No, it's not true. Well, it will work for some time, and then fail when
too many erase cycles have been done on a block. You should always try
to at least meet the chip requirements. Anyway, that's not really the
issue here.
>
> If I set marvell,nand-keep-config or nand-ecc-strength = <8>. I get ECC
> errors reported (probably due to the change in configuraiton) and
> ultimately the mount fails "mount: mounting ubi0:user on /flash failed:
> Invalid argument" I haven't really dug into where that's coming from.
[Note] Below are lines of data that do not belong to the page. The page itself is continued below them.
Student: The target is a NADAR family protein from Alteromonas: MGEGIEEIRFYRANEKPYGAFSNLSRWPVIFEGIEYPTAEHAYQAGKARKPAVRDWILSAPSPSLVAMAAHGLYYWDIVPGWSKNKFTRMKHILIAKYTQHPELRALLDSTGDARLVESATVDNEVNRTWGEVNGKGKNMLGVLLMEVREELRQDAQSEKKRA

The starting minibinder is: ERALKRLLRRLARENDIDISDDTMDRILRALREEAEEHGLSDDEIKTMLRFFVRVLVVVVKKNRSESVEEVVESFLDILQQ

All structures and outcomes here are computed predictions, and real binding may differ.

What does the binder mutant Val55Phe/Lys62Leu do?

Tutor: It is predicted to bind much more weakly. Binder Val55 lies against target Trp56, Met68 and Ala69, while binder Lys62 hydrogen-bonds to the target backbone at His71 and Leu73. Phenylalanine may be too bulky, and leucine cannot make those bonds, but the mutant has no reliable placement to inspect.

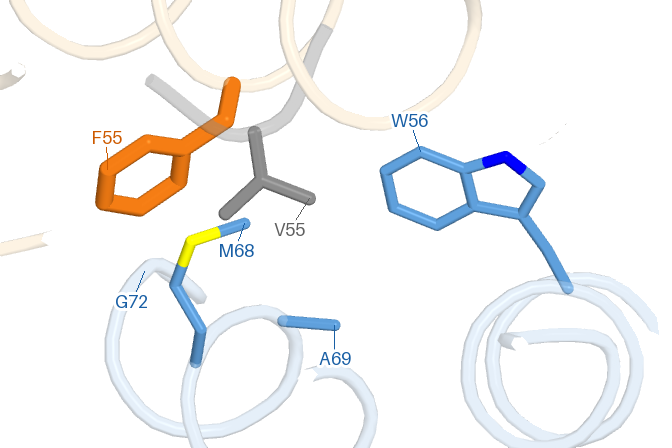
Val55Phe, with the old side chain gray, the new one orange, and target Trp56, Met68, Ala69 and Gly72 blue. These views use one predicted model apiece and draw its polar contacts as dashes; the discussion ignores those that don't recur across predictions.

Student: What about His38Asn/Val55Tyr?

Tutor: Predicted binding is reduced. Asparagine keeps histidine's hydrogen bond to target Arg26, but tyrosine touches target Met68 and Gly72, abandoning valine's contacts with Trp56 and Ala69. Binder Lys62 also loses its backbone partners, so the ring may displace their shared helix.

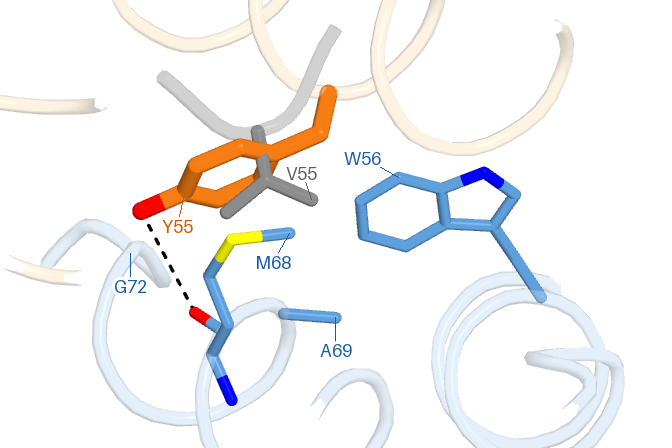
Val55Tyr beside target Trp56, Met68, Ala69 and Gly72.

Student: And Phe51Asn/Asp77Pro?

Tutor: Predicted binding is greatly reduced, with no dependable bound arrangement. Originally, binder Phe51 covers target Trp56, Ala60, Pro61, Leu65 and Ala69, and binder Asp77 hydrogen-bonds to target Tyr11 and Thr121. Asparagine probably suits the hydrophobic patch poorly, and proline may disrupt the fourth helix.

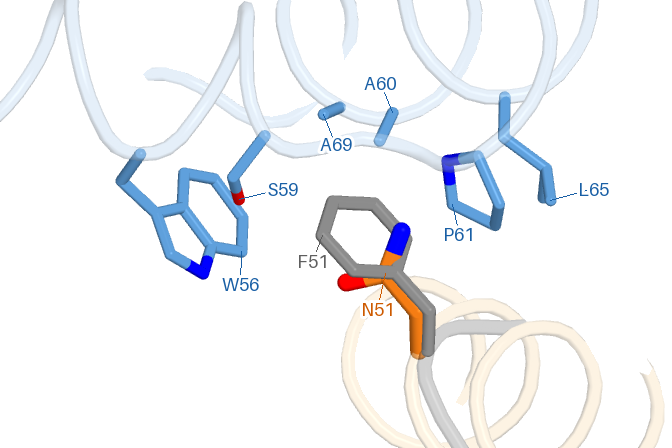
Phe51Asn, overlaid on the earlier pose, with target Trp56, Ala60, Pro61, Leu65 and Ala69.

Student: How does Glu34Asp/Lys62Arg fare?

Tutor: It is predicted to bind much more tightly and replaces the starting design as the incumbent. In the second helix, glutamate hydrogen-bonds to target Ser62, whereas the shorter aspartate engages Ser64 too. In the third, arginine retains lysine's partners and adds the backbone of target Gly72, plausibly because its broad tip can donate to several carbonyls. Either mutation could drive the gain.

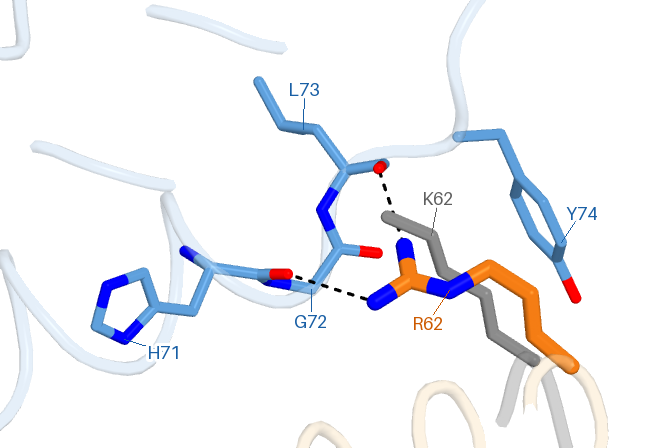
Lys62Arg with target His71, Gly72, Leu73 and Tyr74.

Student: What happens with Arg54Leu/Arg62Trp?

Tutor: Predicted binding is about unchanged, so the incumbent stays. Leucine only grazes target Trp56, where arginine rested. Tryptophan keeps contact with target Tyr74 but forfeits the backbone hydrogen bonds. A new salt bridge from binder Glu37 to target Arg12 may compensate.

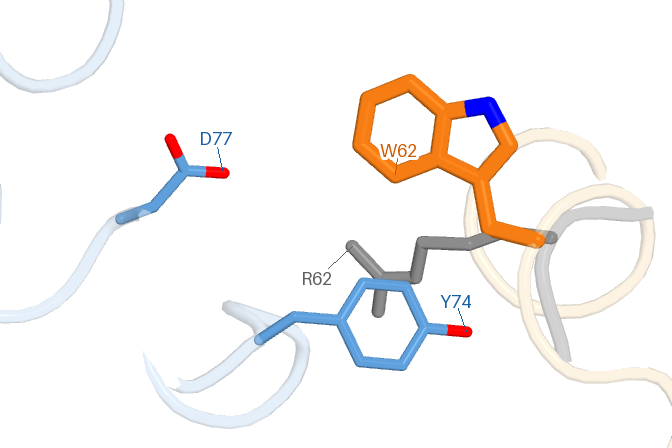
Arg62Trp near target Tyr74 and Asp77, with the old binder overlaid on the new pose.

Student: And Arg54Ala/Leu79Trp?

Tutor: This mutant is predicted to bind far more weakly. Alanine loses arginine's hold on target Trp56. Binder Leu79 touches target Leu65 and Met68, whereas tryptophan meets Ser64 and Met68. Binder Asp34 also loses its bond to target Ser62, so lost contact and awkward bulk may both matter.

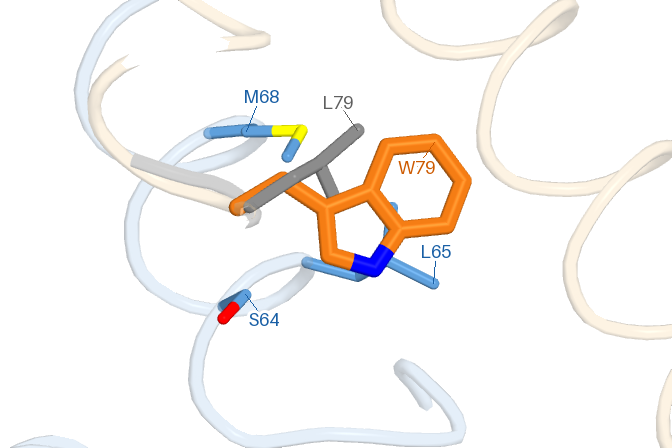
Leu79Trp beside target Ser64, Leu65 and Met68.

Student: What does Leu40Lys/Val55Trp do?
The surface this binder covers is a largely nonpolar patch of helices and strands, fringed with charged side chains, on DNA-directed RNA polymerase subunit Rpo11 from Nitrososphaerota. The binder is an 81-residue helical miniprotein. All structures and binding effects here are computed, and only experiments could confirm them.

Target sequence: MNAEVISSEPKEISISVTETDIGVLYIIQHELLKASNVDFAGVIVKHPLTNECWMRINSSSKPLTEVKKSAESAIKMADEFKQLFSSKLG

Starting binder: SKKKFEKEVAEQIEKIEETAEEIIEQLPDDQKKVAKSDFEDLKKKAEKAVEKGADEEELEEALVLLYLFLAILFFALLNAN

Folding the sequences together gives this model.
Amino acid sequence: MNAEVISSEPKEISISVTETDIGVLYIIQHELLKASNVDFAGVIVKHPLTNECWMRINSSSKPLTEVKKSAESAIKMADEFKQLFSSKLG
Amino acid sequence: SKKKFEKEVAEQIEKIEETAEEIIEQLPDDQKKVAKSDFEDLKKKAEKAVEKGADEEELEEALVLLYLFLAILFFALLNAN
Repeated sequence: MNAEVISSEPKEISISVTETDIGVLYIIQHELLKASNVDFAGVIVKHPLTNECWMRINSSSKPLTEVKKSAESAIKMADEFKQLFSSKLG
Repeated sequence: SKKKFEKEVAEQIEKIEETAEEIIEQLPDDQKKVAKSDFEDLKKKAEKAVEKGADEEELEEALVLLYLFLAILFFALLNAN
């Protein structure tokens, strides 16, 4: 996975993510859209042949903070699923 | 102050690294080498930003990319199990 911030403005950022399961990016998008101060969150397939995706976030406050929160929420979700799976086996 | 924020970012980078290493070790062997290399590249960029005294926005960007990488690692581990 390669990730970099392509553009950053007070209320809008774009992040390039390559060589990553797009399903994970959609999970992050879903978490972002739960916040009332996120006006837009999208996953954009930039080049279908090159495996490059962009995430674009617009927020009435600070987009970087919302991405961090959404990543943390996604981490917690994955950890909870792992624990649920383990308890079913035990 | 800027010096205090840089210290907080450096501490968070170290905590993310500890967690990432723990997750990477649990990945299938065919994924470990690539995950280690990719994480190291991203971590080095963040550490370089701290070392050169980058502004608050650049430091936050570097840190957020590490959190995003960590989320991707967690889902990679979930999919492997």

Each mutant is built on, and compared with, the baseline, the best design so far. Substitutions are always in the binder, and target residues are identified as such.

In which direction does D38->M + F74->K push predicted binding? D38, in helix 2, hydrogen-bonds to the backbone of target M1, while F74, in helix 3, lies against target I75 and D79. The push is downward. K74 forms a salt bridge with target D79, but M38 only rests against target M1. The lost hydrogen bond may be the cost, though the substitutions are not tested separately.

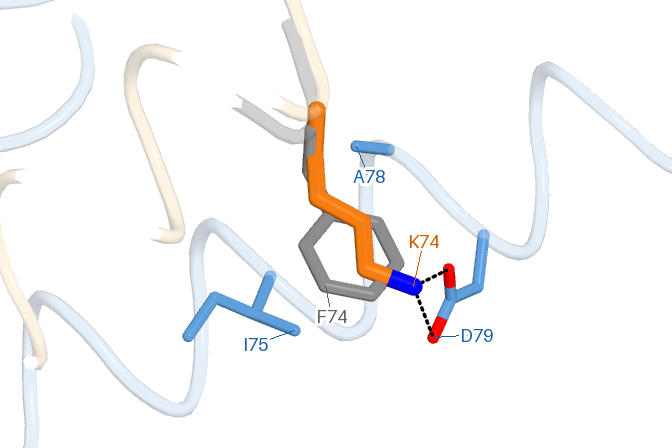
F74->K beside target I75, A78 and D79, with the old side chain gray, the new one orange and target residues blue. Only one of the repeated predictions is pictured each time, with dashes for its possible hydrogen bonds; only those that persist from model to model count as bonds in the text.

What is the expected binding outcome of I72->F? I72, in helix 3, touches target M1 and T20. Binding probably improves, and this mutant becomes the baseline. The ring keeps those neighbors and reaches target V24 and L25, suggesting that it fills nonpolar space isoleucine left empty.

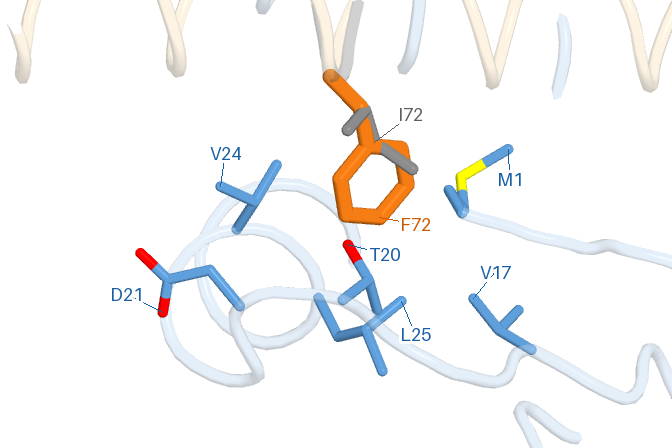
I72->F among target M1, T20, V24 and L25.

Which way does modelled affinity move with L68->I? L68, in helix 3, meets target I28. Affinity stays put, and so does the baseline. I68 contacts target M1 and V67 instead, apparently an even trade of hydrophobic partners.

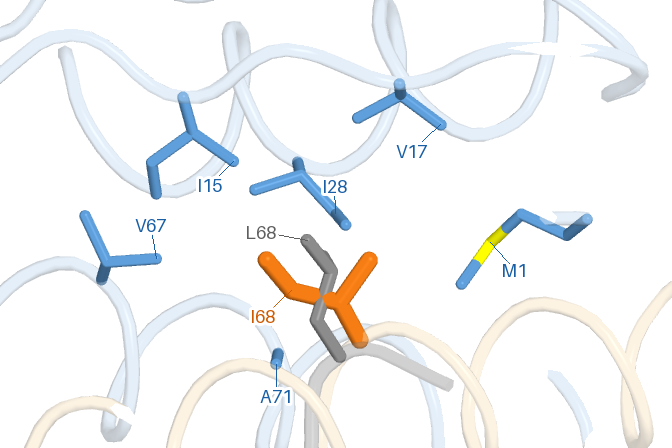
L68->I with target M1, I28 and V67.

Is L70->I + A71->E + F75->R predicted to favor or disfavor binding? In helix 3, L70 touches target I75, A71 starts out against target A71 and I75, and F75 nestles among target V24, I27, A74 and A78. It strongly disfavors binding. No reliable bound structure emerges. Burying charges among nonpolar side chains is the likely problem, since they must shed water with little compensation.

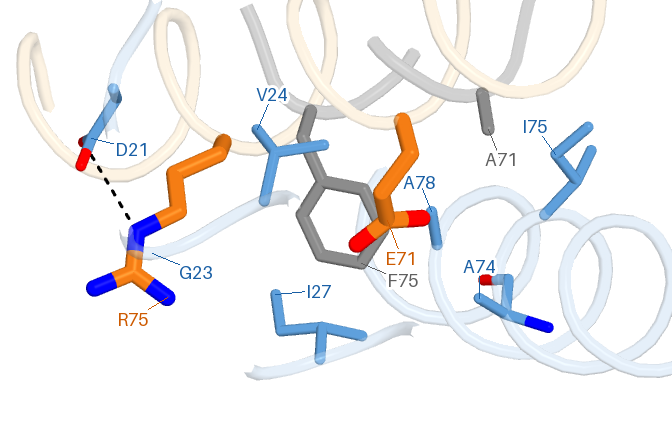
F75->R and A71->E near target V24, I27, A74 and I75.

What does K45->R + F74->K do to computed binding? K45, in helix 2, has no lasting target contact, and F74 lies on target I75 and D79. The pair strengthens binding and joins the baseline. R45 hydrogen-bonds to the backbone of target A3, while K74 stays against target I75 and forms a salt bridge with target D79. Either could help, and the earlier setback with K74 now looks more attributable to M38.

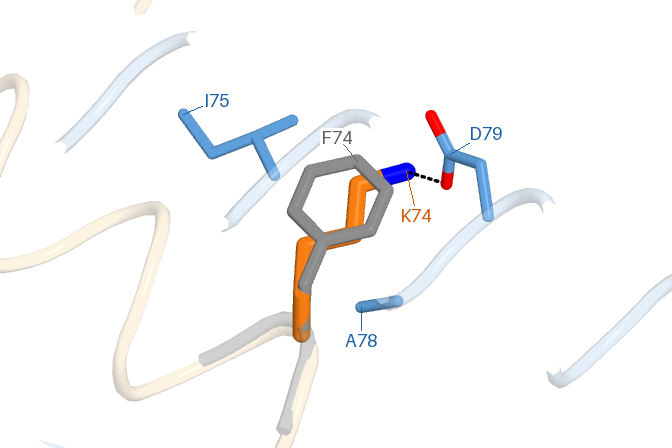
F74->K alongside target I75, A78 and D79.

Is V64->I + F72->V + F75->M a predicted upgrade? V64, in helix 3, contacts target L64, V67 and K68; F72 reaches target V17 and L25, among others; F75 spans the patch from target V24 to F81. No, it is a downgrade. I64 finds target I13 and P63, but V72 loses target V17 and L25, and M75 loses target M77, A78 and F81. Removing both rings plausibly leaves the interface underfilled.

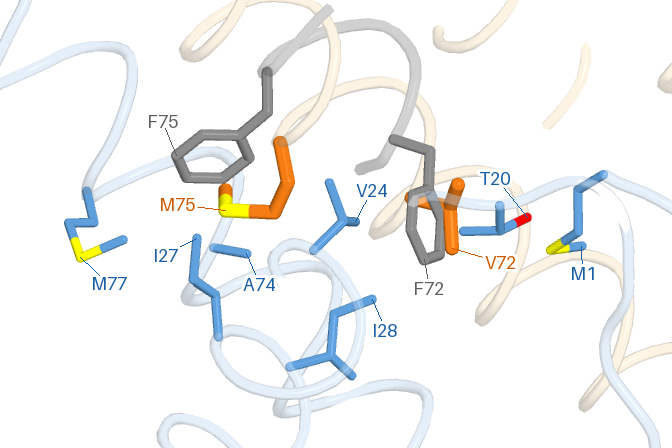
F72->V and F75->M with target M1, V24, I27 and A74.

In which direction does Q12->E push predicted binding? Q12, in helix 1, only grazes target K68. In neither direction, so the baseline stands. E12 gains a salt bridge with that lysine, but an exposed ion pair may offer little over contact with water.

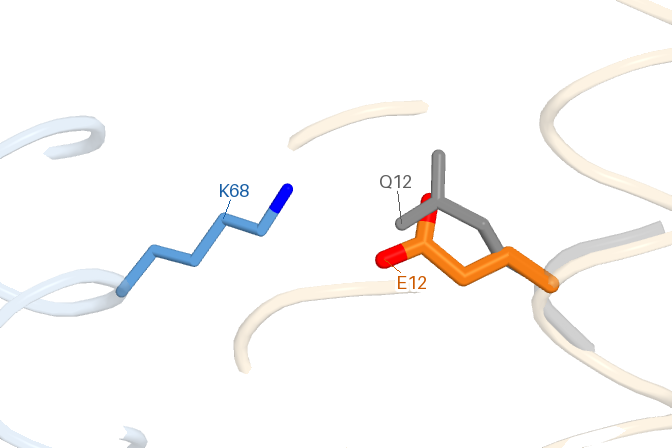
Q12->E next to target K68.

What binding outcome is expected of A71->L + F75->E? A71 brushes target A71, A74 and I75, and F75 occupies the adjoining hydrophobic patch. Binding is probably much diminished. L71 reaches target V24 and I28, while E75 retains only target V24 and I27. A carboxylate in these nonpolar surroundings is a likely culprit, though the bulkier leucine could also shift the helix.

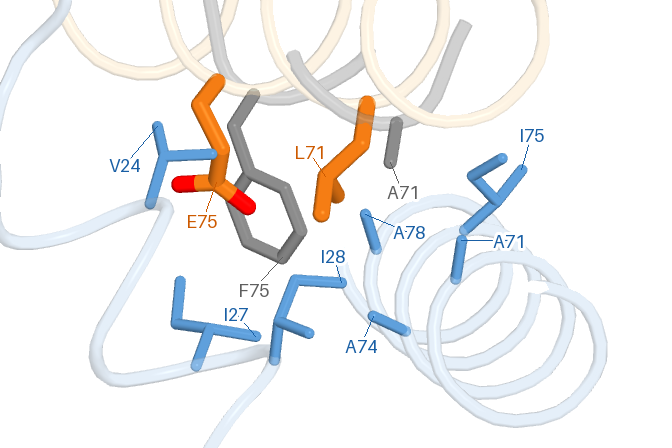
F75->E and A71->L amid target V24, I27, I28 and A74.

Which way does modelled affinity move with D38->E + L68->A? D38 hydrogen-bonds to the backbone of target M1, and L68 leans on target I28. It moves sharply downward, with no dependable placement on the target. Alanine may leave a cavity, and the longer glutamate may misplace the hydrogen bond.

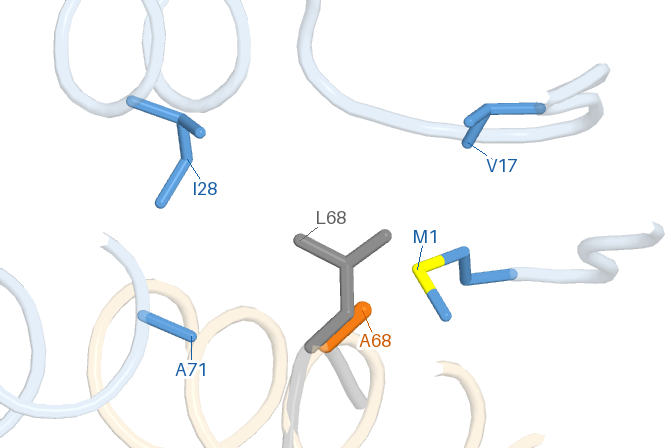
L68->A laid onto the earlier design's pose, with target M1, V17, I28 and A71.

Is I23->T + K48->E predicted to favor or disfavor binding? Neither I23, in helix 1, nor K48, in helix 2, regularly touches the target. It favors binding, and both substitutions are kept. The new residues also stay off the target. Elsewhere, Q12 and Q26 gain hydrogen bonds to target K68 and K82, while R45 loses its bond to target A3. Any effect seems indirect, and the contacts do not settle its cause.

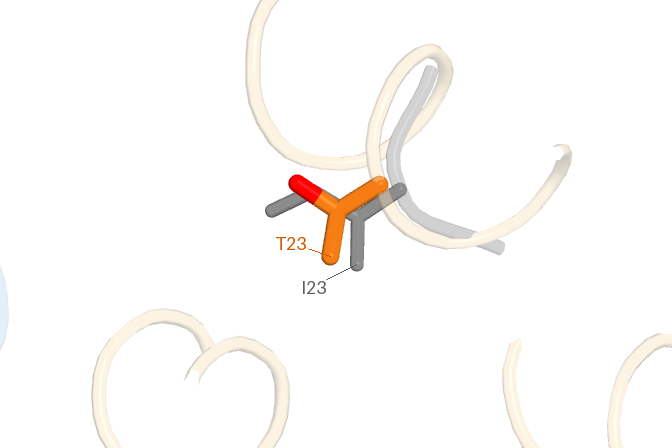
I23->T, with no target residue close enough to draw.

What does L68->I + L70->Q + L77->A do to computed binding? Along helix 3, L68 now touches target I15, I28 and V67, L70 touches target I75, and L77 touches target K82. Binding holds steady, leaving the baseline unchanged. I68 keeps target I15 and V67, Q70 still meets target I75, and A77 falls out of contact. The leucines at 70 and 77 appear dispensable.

For the ECC change, that's not surprising, since u-boot probably writes
things in the 4bit/512 config.
>
> Both the x530 boards with the smaller chips fail in similar ways with
> 4.17-rc2. Namely they either hang at mount time or if I've killed the
> BBT they hang at startup.
>
> The smaller page sizes are probably the main difference between the
> custom boards and the reference board. That's possibly the source of the
> PAGED interrupts, but then the old driver didn't explicitly do anything
> to handle these.
Interesting. I guess the main difference with 2k pages is that write
operations are one in a single controller operation while with other
layout you have to do more that one.
>
> All 3 systems seem fine running 4.16.4 with the pxa3xx_nand driver.
Oh, I thought you were testing 4.16 with the new driver. So finding the
regression might not be that simple here.